ABOUT THIS EXERCISE -
Exactly reproduce the line that contains "Lysine 26 to" and all lines after it in the entries below, through the very last line.

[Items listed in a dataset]
☆ ☆ ☆

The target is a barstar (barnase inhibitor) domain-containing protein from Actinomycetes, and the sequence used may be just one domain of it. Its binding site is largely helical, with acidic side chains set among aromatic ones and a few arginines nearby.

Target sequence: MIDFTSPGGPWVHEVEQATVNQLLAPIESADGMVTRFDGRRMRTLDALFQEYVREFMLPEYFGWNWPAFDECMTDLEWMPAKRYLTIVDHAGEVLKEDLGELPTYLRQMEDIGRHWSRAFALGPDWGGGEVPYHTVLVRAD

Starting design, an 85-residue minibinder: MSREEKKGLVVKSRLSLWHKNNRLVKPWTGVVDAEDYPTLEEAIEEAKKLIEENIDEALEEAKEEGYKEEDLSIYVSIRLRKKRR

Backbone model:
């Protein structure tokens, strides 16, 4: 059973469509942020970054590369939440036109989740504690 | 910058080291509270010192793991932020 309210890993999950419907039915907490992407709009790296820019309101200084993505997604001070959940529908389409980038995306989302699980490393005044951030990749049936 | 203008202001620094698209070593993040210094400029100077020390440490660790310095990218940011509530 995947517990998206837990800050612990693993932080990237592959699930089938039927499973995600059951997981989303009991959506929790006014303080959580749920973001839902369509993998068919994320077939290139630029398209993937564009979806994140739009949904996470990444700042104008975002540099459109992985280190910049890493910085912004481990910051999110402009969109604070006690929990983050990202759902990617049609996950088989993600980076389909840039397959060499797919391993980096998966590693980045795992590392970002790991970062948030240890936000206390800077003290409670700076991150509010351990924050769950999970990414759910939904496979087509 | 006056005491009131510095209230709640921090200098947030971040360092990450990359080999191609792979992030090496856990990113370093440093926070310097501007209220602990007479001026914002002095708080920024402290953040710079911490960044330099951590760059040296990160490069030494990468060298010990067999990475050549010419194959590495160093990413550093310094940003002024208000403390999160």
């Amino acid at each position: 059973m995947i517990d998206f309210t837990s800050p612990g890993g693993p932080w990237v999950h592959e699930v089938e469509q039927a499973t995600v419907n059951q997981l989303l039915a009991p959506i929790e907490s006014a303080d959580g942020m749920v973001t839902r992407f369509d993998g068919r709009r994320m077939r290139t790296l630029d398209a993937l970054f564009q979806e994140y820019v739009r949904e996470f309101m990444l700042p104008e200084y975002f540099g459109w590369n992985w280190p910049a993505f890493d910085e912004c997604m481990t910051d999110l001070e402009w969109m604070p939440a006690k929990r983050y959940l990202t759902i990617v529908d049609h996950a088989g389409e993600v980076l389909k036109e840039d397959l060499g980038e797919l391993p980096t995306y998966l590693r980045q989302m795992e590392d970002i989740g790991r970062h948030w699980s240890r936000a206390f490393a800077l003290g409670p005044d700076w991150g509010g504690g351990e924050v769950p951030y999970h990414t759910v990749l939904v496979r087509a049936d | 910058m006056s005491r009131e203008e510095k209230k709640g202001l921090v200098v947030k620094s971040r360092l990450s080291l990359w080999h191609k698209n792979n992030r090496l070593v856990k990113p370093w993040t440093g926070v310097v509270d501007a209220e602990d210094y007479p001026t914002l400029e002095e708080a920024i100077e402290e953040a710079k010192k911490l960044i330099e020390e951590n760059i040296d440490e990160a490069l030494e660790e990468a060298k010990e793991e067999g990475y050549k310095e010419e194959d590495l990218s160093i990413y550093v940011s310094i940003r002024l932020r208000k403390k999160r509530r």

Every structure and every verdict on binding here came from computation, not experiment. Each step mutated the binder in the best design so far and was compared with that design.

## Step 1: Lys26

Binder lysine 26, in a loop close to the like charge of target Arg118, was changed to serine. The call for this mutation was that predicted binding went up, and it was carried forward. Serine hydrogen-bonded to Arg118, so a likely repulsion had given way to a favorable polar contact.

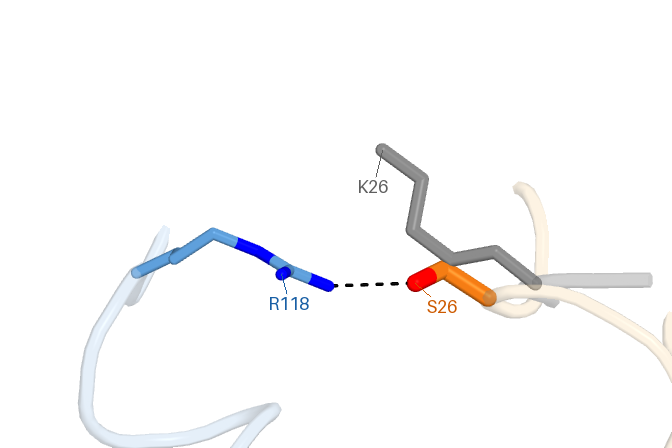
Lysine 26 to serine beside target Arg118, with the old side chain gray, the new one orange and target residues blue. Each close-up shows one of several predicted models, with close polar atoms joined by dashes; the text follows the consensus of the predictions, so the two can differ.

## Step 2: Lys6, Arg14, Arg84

☆ ☆ ☆

OUTPUT OF THE TASK -
Lysine 26 to serine beside target Arg118, with the old side chain gray, the new one orange and target residues blue. Each close-up shows one of several predicted models, with close polar atoms joined by dashes; the text follows the consensus of the predictions, so the two can differ.

## Step 2: Lys6, Arg14, Arg84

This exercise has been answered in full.